From the listing below, work out how many lines contain "fare". Reply with that number only.

** Opening PROVIDED INFORMATION block **

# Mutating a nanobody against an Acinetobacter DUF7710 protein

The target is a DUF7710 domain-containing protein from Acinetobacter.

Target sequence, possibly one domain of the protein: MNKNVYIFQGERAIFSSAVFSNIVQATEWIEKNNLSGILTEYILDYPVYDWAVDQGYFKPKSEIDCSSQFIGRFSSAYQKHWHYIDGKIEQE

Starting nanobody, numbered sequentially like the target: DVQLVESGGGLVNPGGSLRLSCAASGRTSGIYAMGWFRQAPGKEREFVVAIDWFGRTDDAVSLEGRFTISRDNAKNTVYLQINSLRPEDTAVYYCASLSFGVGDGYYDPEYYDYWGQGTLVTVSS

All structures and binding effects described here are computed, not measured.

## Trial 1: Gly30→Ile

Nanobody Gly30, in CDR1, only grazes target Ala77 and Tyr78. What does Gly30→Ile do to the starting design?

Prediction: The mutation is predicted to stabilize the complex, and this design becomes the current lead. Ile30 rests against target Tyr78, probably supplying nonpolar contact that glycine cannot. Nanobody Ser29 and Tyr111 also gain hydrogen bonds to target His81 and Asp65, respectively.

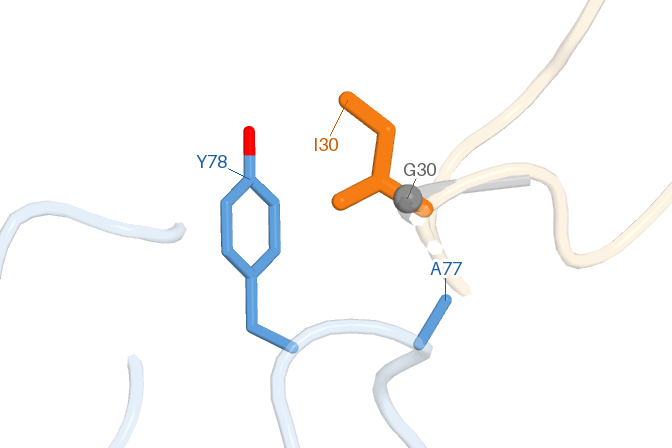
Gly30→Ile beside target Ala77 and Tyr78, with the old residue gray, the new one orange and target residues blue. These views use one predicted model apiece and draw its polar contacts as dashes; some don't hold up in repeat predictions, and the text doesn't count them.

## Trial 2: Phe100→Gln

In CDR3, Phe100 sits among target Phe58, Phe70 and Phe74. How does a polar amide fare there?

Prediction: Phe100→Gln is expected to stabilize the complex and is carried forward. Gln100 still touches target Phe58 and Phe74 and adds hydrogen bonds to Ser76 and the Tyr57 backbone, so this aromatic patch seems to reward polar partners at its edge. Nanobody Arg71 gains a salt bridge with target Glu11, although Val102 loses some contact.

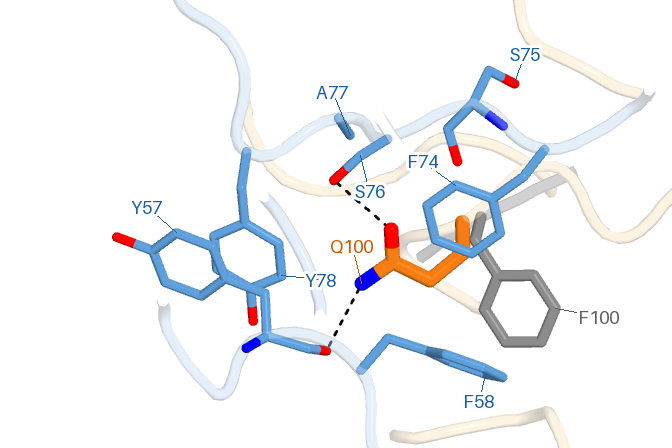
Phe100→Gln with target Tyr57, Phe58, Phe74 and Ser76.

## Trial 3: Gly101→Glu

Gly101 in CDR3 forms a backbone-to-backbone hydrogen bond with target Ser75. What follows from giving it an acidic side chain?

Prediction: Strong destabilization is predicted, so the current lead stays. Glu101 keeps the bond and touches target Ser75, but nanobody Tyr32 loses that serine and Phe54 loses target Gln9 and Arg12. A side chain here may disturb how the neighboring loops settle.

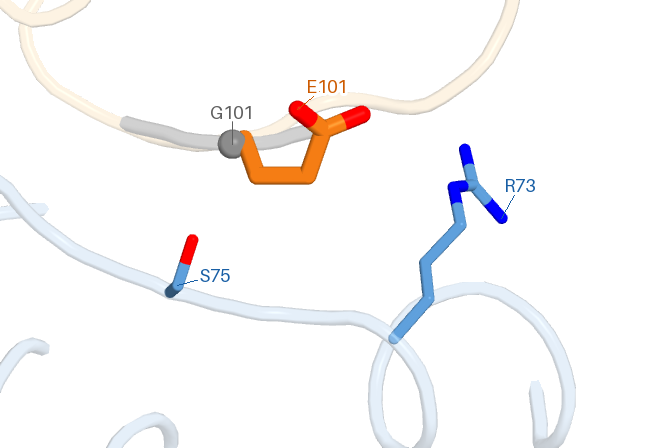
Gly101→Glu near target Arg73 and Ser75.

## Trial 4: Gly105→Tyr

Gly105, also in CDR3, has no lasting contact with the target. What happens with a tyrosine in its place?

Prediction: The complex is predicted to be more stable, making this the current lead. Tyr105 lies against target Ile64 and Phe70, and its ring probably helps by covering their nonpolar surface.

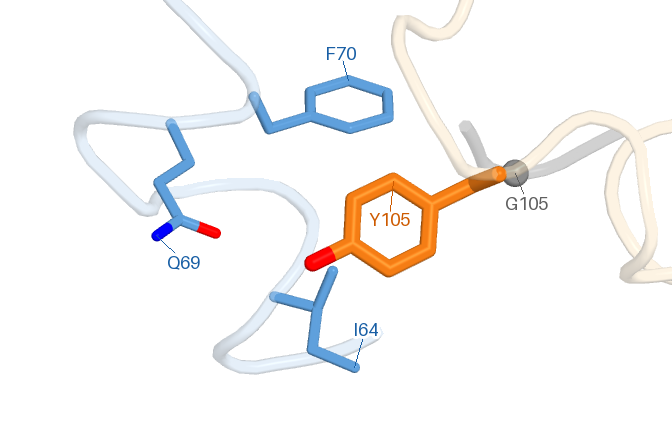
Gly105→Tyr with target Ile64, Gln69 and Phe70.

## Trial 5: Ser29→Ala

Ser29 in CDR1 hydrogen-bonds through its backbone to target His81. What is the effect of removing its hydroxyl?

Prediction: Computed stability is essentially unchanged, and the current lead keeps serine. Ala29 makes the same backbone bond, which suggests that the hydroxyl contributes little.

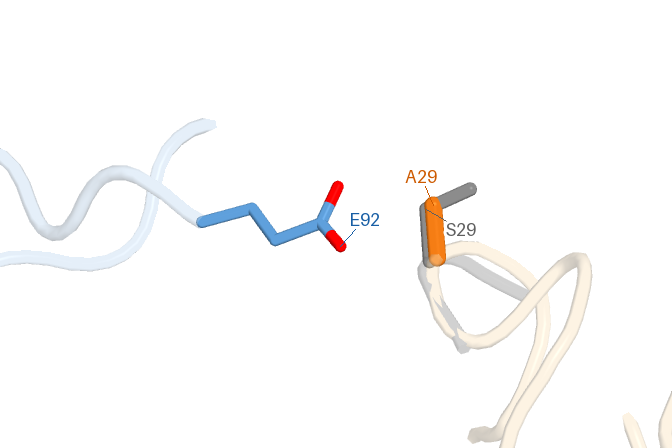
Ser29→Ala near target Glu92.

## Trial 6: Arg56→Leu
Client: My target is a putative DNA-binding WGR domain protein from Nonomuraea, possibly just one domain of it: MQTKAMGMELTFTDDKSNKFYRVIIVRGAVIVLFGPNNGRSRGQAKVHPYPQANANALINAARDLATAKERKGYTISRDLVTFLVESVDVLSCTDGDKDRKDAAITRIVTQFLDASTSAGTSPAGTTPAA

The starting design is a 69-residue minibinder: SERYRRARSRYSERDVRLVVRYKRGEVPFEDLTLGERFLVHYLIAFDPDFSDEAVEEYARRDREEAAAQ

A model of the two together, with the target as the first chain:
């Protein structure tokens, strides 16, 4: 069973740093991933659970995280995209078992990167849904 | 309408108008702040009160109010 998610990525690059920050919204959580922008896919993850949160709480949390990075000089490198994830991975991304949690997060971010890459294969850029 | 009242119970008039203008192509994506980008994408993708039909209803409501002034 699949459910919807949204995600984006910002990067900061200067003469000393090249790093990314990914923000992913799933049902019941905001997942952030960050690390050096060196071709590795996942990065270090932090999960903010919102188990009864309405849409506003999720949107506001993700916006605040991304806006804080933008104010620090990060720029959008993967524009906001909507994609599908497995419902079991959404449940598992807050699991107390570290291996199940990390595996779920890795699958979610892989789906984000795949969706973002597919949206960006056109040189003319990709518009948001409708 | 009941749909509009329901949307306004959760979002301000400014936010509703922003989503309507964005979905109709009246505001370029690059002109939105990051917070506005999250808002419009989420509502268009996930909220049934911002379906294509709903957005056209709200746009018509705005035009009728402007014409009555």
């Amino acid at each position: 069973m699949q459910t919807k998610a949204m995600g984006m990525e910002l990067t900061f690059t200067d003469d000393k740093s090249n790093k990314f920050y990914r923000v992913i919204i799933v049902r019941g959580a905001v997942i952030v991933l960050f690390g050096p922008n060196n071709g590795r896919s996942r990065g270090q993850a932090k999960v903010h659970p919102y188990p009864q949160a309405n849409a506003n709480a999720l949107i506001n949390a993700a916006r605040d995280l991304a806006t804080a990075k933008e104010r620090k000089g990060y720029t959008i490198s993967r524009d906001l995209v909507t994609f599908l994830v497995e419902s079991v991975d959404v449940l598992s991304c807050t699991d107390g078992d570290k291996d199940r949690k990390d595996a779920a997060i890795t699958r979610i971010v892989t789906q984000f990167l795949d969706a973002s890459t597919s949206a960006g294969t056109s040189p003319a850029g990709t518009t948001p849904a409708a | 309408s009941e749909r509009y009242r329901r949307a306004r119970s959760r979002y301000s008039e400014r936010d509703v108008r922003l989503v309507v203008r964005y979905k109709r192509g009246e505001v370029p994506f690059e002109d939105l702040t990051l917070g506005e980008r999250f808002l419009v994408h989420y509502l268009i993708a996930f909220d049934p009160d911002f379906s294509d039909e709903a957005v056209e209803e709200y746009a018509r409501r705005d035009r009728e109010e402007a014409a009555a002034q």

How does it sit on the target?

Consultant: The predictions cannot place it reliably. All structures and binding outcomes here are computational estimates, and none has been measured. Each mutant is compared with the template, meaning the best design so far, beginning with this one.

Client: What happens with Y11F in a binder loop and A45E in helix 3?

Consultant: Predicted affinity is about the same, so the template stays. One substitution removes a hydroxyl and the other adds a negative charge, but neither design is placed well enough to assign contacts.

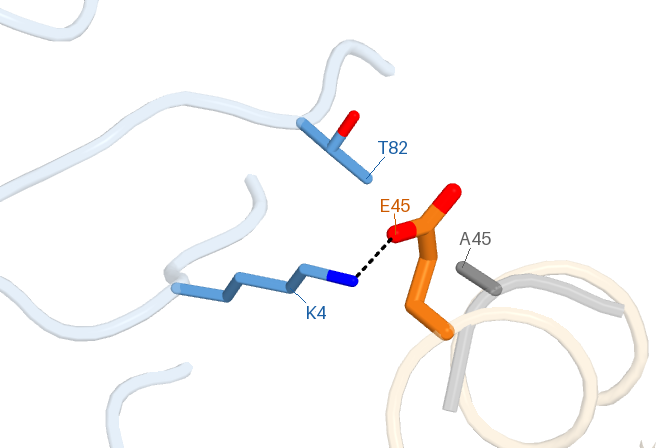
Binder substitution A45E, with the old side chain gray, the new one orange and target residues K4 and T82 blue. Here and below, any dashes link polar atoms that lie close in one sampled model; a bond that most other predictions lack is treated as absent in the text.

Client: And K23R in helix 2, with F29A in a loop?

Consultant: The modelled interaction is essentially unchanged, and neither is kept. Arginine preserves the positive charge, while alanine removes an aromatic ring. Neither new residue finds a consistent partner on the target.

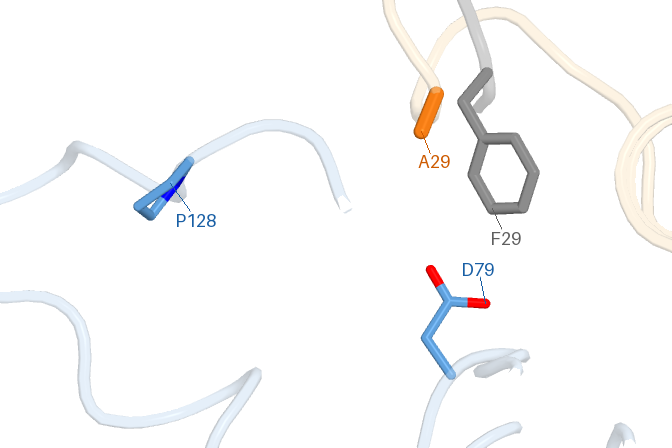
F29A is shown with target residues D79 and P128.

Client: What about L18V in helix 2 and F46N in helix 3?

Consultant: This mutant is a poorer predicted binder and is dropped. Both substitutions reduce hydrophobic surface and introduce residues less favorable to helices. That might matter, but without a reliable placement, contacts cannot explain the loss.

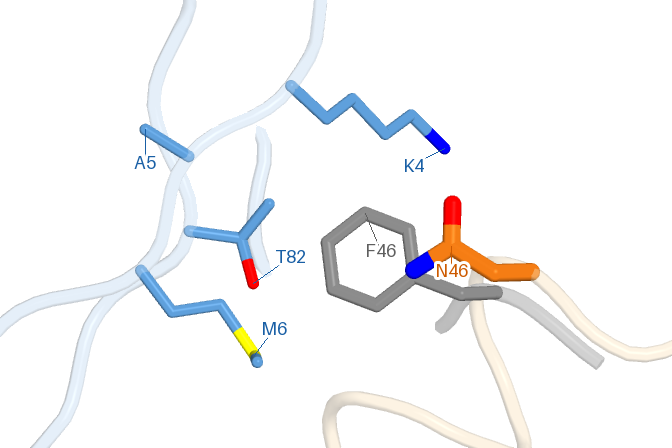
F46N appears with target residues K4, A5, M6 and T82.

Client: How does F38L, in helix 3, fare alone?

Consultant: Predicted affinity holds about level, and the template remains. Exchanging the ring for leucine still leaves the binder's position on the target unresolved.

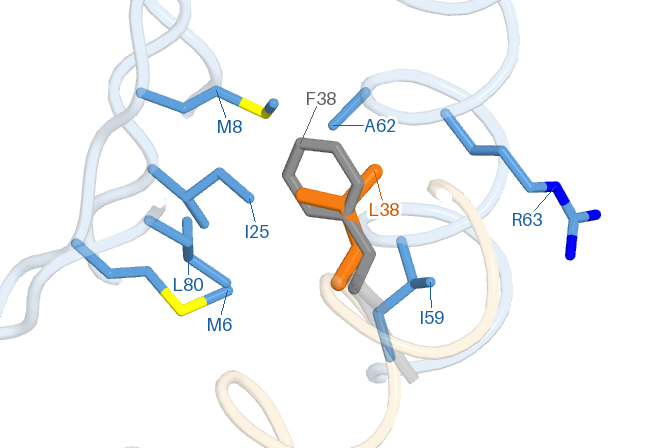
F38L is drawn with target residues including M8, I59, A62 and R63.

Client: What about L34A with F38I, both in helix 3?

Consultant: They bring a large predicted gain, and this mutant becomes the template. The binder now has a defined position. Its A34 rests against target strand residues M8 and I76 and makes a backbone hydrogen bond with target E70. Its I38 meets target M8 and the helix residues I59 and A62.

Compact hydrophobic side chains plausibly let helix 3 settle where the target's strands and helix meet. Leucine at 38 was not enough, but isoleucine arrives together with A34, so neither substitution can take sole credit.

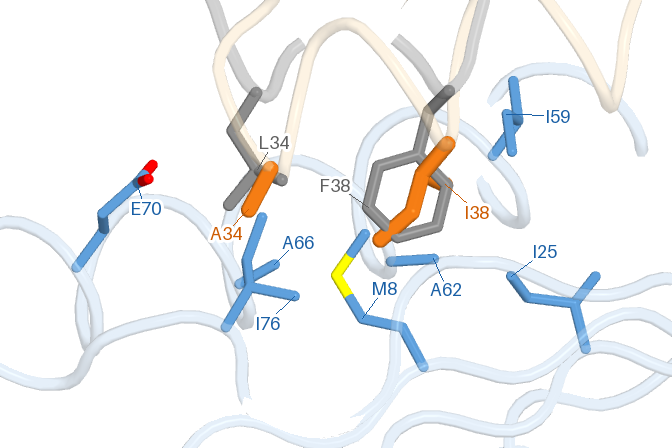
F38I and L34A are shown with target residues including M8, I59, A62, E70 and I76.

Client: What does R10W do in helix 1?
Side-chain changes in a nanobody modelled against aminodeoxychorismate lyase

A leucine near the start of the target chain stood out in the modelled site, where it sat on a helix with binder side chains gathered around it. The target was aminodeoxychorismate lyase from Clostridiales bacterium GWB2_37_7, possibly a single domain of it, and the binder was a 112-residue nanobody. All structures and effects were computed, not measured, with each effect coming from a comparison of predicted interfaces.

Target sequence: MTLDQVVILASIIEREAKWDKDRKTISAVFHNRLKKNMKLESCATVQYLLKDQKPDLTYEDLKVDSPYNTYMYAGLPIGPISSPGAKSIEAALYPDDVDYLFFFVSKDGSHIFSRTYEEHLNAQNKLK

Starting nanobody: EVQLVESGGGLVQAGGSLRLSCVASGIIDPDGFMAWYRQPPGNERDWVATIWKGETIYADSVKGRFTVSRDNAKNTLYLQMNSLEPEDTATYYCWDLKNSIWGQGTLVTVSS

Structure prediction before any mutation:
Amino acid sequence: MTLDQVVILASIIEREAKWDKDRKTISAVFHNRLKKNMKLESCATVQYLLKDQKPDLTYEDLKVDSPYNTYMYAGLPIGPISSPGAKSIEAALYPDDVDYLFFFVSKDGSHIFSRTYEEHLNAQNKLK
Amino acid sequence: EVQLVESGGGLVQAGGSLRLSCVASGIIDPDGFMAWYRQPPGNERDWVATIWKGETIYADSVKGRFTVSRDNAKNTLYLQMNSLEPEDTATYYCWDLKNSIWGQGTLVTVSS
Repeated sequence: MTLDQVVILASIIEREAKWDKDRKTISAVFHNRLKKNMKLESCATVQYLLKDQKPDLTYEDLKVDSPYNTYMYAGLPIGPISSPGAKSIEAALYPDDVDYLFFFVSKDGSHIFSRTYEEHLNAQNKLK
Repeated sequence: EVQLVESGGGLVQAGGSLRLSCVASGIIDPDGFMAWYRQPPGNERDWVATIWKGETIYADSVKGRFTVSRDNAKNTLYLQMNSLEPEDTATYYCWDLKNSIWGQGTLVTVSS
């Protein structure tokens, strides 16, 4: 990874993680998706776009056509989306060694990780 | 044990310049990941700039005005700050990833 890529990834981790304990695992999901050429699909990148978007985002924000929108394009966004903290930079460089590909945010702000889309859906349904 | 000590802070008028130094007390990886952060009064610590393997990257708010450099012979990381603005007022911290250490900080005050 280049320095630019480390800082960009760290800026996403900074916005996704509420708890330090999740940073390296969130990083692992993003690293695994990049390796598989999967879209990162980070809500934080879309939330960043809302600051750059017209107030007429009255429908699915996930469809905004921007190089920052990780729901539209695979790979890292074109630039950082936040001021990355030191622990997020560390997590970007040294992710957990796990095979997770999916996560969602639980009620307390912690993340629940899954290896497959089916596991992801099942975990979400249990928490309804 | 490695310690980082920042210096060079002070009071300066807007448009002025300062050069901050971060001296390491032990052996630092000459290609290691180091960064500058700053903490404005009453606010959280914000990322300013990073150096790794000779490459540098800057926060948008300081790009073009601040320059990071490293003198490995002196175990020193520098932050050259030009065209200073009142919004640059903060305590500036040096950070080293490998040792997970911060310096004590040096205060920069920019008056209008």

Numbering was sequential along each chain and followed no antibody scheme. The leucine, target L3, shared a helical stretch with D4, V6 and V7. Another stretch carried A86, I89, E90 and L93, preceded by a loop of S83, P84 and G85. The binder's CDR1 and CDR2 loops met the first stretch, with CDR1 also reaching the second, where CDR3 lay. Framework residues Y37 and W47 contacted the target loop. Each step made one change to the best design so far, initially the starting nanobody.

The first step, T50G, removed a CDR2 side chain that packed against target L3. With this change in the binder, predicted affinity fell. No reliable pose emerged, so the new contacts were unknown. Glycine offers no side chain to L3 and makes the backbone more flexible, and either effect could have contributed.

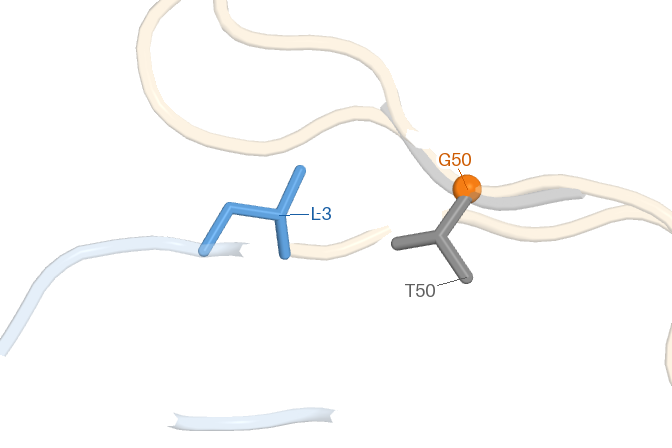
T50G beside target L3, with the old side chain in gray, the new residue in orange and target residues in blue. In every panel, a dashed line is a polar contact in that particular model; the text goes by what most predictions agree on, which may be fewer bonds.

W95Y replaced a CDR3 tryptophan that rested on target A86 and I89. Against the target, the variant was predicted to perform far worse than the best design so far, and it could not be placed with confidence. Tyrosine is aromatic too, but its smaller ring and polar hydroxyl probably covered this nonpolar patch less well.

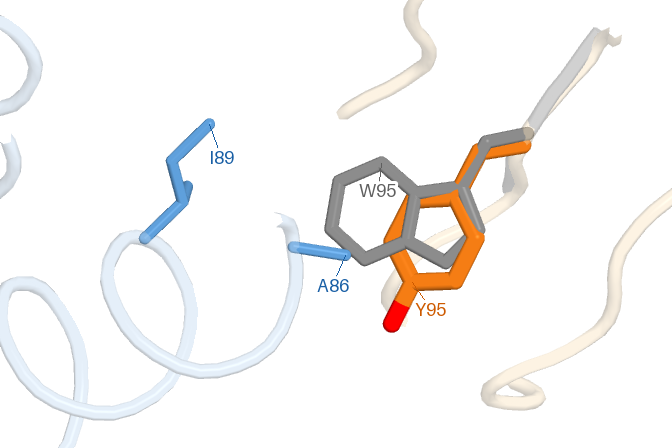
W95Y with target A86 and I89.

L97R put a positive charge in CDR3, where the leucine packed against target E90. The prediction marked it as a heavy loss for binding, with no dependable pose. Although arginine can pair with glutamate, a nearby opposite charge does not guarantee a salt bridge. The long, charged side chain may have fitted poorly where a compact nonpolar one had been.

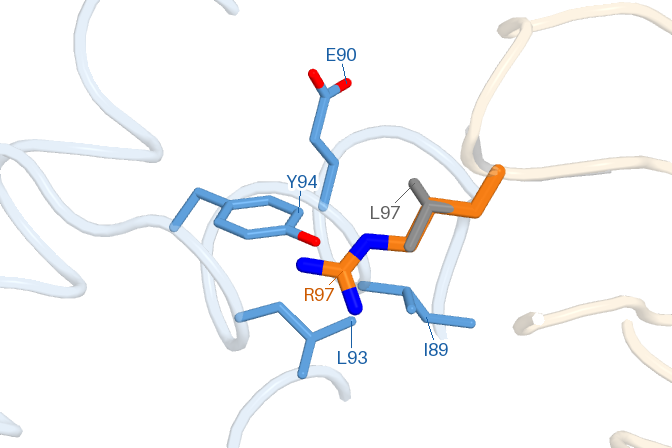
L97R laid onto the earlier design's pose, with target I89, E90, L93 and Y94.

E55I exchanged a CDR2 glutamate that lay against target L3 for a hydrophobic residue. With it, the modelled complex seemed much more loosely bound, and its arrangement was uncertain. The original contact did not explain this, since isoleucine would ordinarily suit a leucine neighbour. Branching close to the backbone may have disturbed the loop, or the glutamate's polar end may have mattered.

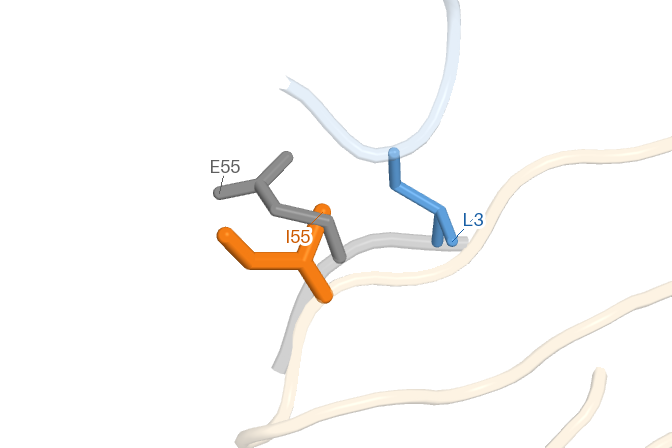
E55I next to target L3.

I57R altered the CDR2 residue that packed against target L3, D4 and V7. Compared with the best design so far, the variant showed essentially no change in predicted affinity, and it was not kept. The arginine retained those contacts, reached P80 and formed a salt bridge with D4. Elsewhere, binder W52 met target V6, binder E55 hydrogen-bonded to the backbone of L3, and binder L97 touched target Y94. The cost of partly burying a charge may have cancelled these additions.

** Closing PROVIDED INFORMATION block **

**EXERCISE RESPONSE:**
2